**Data supplied:**
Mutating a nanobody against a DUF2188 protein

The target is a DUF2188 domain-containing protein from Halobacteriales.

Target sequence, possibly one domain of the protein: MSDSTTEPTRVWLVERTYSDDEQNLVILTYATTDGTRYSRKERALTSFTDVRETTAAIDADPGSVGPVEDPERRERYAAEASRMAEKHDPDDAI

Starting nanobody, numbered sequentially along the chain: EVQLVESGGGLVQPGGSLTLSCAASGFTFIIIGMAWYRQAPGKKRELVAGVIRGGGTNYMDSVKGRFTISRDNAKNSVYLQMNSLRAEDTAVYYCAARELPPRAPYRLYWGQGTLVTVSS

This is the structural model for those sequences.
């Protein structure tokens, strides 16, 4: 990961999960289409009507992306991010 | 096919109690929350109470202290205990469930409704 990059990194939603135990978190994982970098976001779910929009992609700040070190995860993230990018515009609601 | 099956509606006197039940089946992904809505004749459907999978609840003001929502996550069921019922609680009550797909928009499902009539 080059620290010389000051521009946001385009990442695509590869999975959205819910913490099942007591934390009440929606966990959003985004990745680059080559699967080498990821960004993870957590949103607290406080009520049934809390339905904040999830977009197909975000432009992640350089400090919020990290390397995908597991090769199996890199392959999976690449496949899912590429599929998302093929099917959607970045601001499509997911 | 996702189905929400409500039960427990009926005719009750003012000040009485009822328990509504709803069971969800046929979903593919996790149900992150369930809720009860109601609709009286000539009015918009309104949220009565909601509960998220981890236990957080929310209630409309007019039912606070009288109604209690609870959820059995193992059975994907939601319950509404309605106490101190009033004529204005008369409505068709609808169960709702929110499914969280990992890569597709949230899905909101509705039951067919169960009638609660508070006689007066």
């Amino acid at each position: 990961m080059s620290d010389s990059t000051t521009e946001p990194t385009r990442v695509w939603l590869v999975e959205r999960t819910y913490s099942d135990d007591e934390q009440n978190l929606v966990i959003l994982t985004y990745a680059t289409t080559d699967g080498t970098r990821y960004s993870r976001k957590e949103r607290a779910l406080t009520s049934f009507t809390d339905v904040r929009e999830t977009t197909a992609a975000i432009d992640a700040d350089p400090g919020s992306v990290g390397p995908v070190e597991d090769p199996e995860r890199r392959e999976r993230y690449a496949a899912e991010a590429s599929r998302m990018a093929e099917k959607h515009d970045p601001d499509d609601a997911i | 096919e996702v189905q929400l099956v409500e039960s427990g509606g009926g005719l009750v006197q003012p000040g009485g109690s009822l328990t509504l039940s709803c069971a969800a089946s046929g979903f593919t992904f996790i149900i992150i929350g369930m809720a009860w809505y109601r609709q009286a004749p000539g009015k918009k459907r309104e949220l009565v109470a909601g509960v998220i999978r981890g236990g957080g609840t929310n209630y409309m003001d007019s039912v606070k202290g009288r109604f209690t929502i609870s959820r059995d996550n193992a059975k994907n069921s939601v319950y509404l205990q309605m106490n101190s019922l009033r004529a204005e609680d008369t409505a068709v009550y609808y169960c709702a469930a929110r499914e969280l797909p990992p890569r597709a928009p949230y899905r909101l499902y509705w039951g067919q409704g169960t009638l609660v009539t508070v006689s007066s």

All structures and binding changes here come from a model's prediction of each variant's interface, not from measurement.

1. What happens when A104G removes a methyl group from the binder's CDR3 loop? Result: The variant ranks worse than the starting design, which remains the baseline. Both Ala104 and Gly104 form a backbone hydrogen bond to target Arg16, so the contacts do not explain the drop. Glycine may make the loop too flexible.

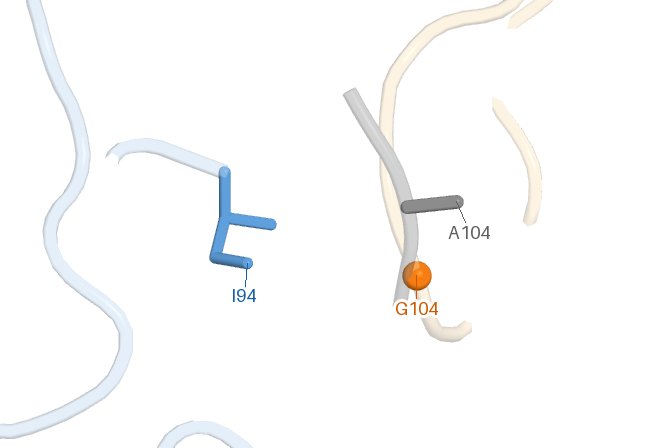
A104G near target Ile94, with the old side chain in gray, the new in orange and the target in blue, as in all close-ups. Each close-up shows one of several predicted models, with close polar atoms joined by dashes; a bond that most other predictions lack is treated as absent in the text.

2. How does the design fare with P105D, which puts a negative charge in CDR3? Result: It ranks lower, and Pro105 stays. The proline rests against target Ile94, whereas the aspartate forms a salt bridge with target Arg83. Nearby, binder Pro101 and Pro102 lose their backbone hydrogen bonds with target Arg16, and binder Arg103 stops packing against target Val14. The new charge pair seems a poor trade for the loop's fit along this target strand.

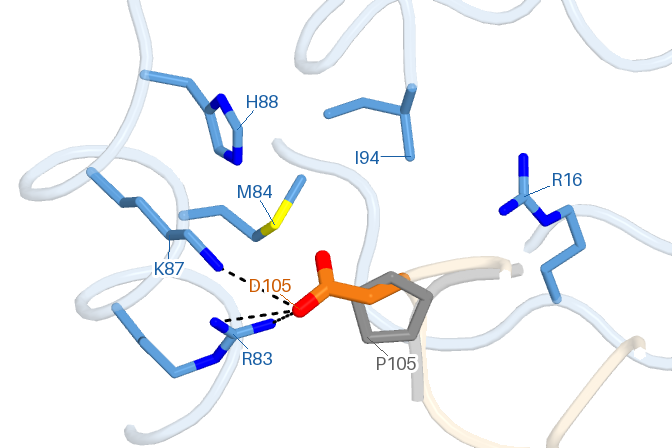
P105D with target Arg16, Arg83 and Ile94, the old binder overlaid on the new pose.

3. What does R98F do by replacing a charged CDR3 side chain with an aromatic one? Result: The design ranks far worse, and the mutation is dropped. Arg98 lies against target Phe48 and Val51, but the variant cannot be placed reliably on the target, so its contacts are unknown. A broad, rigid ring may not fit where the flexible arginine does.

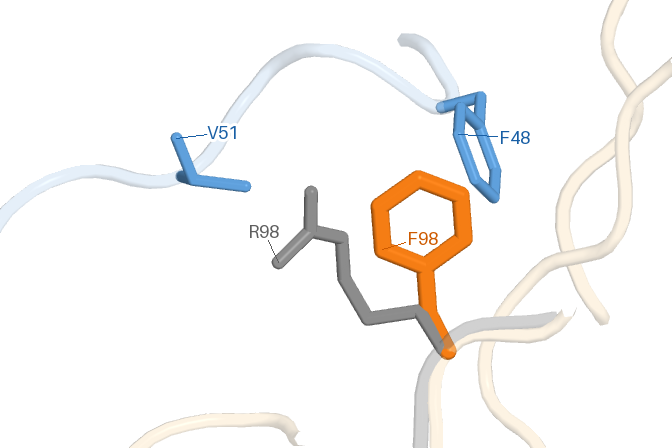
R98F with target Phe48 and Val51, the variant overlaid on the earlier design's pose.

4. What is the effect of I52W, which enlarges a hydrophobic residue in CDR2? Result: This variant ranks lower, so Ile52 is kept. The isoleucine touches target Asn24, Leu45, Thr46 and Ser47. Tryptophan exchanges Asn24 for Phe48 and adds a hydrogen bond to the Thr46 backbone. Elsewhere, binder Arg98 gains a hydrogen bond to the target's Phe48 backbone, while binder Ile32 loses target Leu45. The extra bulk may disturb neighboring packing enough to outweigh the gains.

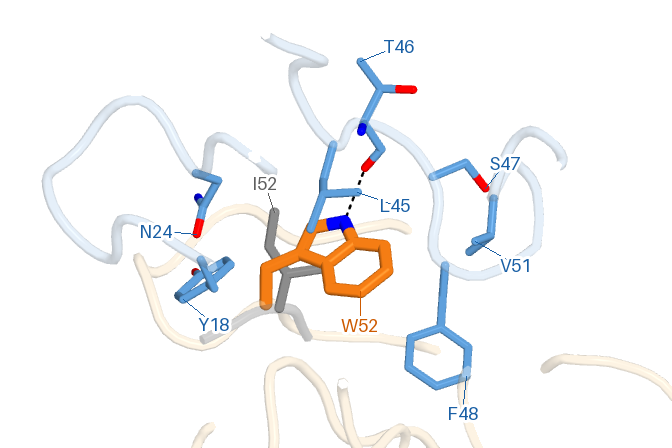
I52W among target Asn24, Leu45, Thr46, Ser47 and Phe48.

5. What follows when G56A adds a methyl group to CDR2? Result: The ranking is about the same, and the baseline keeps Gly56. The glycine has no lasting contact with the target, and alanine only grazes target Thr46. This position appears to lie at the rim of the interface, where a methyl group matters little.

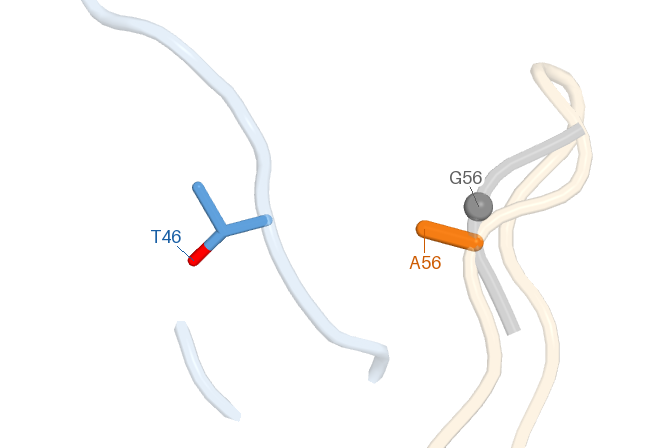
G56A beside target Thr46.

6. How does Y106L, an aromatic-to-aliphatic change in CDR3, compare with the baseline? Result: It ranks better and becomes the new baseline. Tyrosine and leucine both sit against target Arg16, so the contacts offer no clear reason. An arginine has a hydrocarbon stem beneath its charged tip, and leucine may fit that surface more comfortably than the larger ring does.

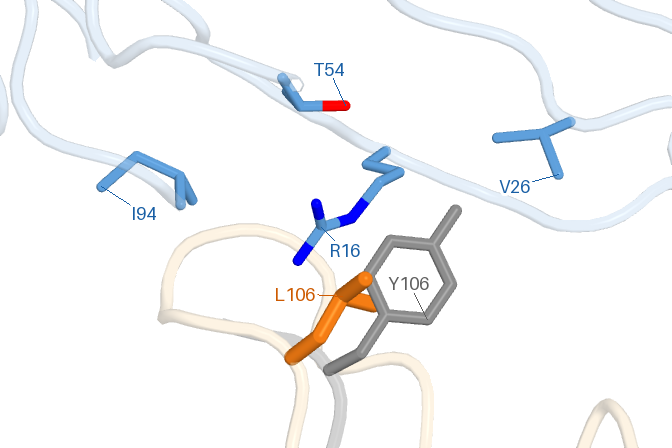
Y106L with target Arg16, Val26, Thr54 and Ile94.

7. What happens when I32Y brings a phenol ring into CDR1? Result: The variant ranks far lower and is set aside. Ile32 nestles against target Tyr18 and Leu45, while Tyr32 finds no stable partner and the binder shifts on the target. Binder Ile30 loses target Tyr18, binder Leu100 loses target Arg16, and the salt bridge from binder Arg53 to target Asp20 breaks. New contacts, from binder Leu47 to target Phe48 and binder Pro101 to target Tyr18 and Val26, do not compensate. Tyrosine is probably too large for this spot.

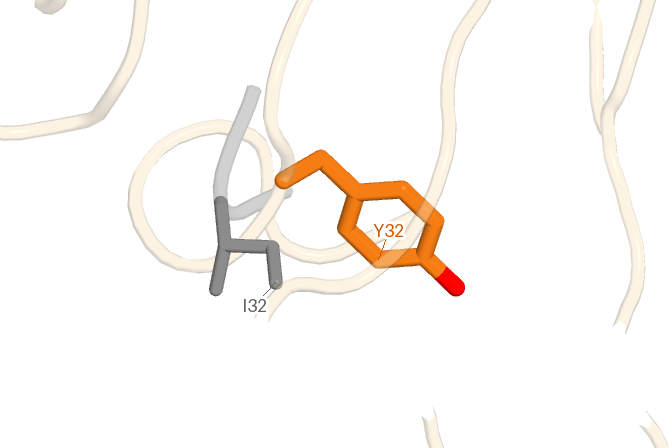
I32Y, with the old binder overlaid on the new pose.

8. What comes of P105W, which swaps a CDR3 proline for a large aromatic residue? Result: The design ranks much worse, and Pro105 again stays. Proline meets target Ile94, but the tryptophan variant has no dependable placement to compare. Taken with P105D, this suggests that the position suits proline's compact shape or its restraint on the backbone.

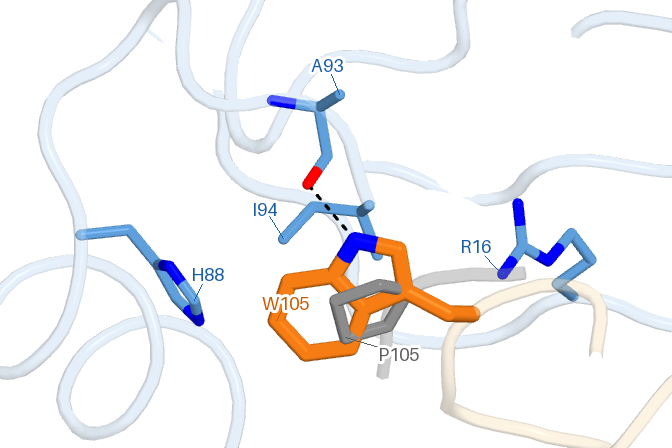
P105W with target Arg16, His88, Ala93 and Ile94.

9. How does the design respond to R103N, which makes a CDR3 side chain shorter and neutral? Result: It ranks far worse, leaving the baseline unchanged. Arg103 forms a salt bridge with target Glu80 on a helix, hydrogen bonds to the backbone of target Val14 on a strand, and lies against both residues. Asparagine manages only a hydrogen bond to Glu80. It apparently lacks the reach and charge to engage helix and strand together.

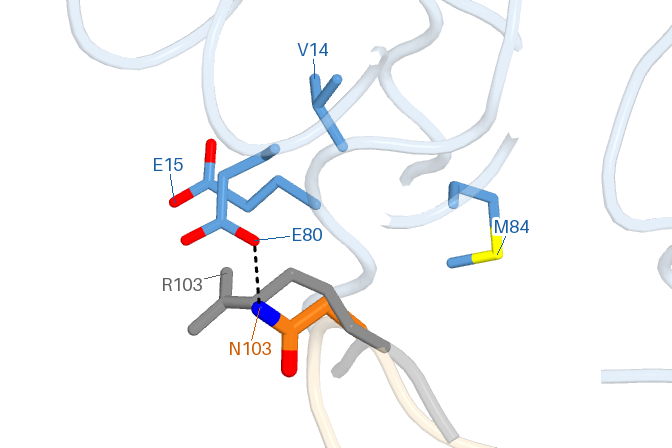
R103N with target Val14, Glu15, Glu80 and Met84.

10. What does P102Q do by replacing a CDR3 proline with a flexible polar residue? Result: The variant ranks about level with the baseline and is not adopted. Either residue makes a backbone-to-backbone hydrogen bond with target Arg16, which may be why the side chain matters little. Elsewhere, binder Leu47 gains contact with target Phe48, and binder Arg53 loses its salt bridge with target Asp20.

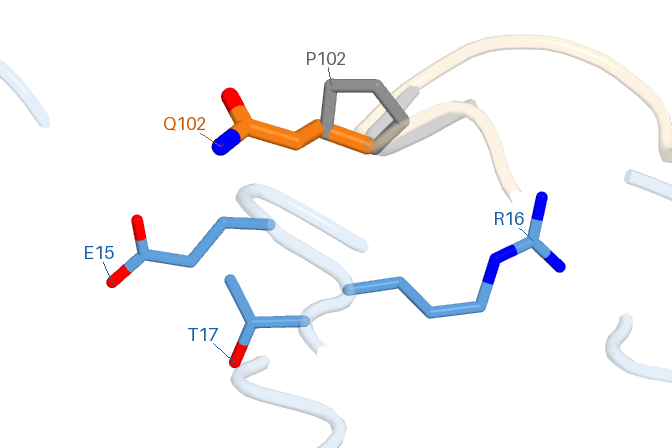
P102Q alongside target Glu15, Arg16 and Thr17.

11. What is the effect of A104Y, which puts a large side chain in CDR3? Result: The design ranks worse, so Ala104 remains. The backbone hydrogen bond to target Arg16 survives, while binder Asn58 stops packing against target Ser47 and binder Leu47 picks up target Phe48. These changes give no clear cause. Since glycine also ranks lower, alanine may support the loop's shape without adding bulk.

**Aim of the task:** Would you copy the records word for word, without any of their pictures?

**Task output:**
Mutating a nanobody against a DUF2188 protein

The target is a DUF2188 domain-containing protein from Halobacteriales.

Target sequence, possibly one domain of the protein: MSDSTTEPTRVWLVERTYSDDEQNLVILTYATTDGTRYSRKERALTSFTDVRETTAAIDADPGSVGPVEDPERRERYAAEASRMAEKHDPDDAI

Starting nanobody, numbered sequentially along the chain: EVQLVESGGGLVQPGGSLTLSCAASGFTFIIIGMAWYRQAPGKKRELVAGVIRGGGTNYMDSVKGRFTISRDNAKNSVYLQMNSLRAEDTAVYYCAARELPPRAPYRLYWGQGTLVTVSS

This is the structural model for those sequences.
């Protein structure tokens, strides 16, 4: 990961999960289409009507992306991010 | 096919109690929350109470202290205990469930409704 990059990194939603135990978190994982970098976001779910929009992609700040070190995860993230990018515009609601 | 099956509606006197039940089946992904809505004749459907999978609840003001929502996550069921019922609680009550797909928009499902009539 080059620290010389000051521009946001385009990442695509590869999975959205819910913490099942007591934390009440929606966990959003985004990745680059080559699967080498990821960004993870957590949103607290406080009520049934809390339905904040999830977009197909975000432009992640350089400090919020990290390397995908597991090769199996890199392959999976690449496949899912590429599929998302093929099917959607970045601001499509997911 | 996702189905929400409500039960427990009926005719009750003012000040009485009822328990509504709803069971969800046929979903593919996790149900992150369930809720009860109601609709009286000539009015918009309104949220009565909601509960998220981890236990957080929310209630409309007019039912606070009288109604209690609870959820059995193992059975994907939601319950509404309605106490101190009033004529204005008369409505068709609808169960709702929110499914969280990992890569597709949230899905909101509705039951067919169960009638609660508070006689007066």
């Amino acid at each position: 990961m080059s620290d010389s990059t000051t521009e946001p990194t385009r990442v695509w939603l590869v999975e959205r999960t819910y913490s099942d135990d007591e934390q009440n978190l929606v966990i959003l994982t985004y990745a680059t289409t080559d699967g080498t970098r990821y960004s993870r976001k957590e949103r607290a779910l406080t009520s049934f009507t809390d339905v904040r929009e999830t977009t197909a992609a975000i432009d992640a700040d350089p400090g919020s992306v990290g390397p995908v070190e597991d090769p199996e995860r890199r392959e999976r993230y690449a496949a899912e991010a590429s599929r998302m990018a093929e099917k959607h515009d970045p601001d499509d609601a997911i | 096919e996702v189905q929400l099956v409500e039960s427990g509606g009926g005719l009750v006197q003012p000040g009485g109690s009822l328990t509504l039940s709803c069971a969800a089946s046929g979903f593919t992904f996790i149900i992150i929350g369930m809720a009860w809505y109601r609709q009286a004749p000539g009015k918009k459907r309104e949220l009565v109470a909601g509960v998220i999978r981890g236990g957080g609840t929310n209630y409309m003001d007019s039912v606070k202290g009288r109604f209690t929502i609870s959820r059995d996550n193992a059975k994907n069921s939601v319950y509404l205990q309605m106490n101190s019922l009033r004529a204005e609680d008369t409505a068709v009550y609808y169960c709702a469930a929110r499914e969280l797909p990992p890569r597709a928009p949230y899905r909101l499902y509705w039951g067919q409704g169960t009638l609660v009539t508070v006689s007066s």

All structures and binding changes here come from a model's prediction of each variant's interface, not from measurement.

1. What happens when A104G removes a methyl group from the binder's CDR3 loop? Result: The variant ranks worse than the starting design, which remains the baseline. Both Ala104 and Gly104 form a backbone hydrogen bond to target Arg16, so the contacts do not explain the drop. Glycine may make the loop too flexible.

A104G near target Ile94, with the old side chain in gray, the new in orange and the target in blue, as in all close-ups. Each close-up shows one of several predicted models, with close polar atoms joined by dashes; a bond that most other predictions lack is treated as absent in the text.

2. How does the design fare with P105D, which puts a negative charge in CDR3? Result: It ranks lower, and Pro105 stays. The proline rests against target Ile94, whereas the aspartate forms a salt bridge with target Arg83. Nearby, binder Pro101 and Pro102 lose their backbone hydrogen bonds with target Arg16, and binder Arg103 stops packing against target Val14. The new charge pair seems a poor trade for the loop's fit along this target strand.

P105D with target Arg16, Arg83 and Ile94, the old binder overlaid on the new pose.

3. What does R98F do by replacing a charged CDR3 side chain with an aromatic one? Result: The design ranks far worse, and the mutation is dropped. Arg98 lies against target Phe48 and Val51, but the variant cannot be placed reliably on the target, so its contacts are unknown. A broad, rigid ring may not fit where the flexible arginine does.

R98F with target Phe48 and Val51, the variant overlaid on the earlier design's pose.

4. What is the effect of I52W, which enlarges a hydrophobic residue in CDR2? Result: This variant ranks lower, so Ile52 is kept. The isoleucine touches target Asn24, Leu45, Thr46 and Ser47. Tryptophan exchanges Asn24 for Phe48 and adds a hydrogen bond to the Thr46 backbone. Elsewhere, binder Arg98 gains a hydrogen bond to the target's Phe48 backbone, while binder Ile32 loses target Leu45. The extra bulk may disturb neighboring packing enough to outweigh the gains.

I52W among target Asn24, Leu45, Thr46, Ser47 and Phe48.

5. What follows when G56A adds a methyl group to CDR2? Result: The ranking is about the same, and the baseline keeps Gly56. The glycine has no lasting contact with the target, and alanine only grazes target Thr46. This position appears to lie at the rim of the interface, where a methyl group matters little.

G56A beside target Thr46.

6. How does Y106L, an aromatic-to-aliphatic change in CDR3, compare with the baseline? Result: It ranks better and becomes the new baseline. Tyrosine and leucine both sit against target Arg16, so the contacts offer no clear reason. An arginine has a hydrocarbon stem beneath its charged tip, and leucine may fit that surface more comfortably than the larger ring does.

Y106L with target Arg16, Val26, Thr54 and Ile94.

7. What happens when I32Y brings a phenol ring into CDR1? Result: The variant ranks far lower and is set aside. Ile32 nestles against target Tyr18 and Leu45, while Tyr32 finds no stable partner and the binder shifts on the target. Binder Ile30 loses target Tyr18, binder Leu100 loses target Arg16, and the salt bridge from binder Arg53 to target Asp20 breaks. New contacts, from binder Leu47 to target Phe48 and binder Pro101 to target Tyr18 and Val26, do not compensate. Tyrosine is probably too large for this spot.

I32Y, with the old binder overlaid on the new pose.

8. What comes of P105W, which swaps a CDR3 proline for a large aromatic residue? Result: The design ranks much worse, and Pro105 again stays. Proline meets target Ile94, but the tryptophan variant has no dependable placement to compare. Taken with P105D, this suggests that the position suits proline's compact shape or its restraint on the backbone.

P105W with target Arg16, His88, Ala93 and Ile94.

9. How does the design respond to R103N, which makes a CDR3 side chain shorter and neutral? Result: It ranks far worse, leaving the baseline unchanged. Arg103 forms a salt bridge with target Glu80 on a helix, hydrogen bonds to the backbone of target Val14 on a strand, and lies against both residues. Asparagine manages only a hydrogen bond to Glu80. It apparently lacks the reach and charge to engage helix and strand together.

R103N with target Val14, Glu15, Glu80 and Met84.

10. What does P102Q do by replacing a CDR3 proline with a flexible polar residue? Result: The variant ranks about level with the baseline and is not adopted. Either residue makes a backbone-to-backbone hydrogen bond with target Arg16, which may be why the side chain matters little. Elsewhere, binder Leu47 gains contact with target Phe48, and binder Arg53 loses its salt bridge with target Asp20.

P102Q alongside target Glu15, Arg16 and Thr17.

11. What is the effect of A104Y, which puts a large side chain in CDR3? Result: The design ranks worse, so Ala104 remains. The backbone hydrogen bond to target Arg16 survives, while binder Asn58 stops packing against target Ser47 and binder Leu47 picks up target Phe48. These changes give no clear cause. Since glycine also ranks lower, alanine may support the loop's shape without adding bulk.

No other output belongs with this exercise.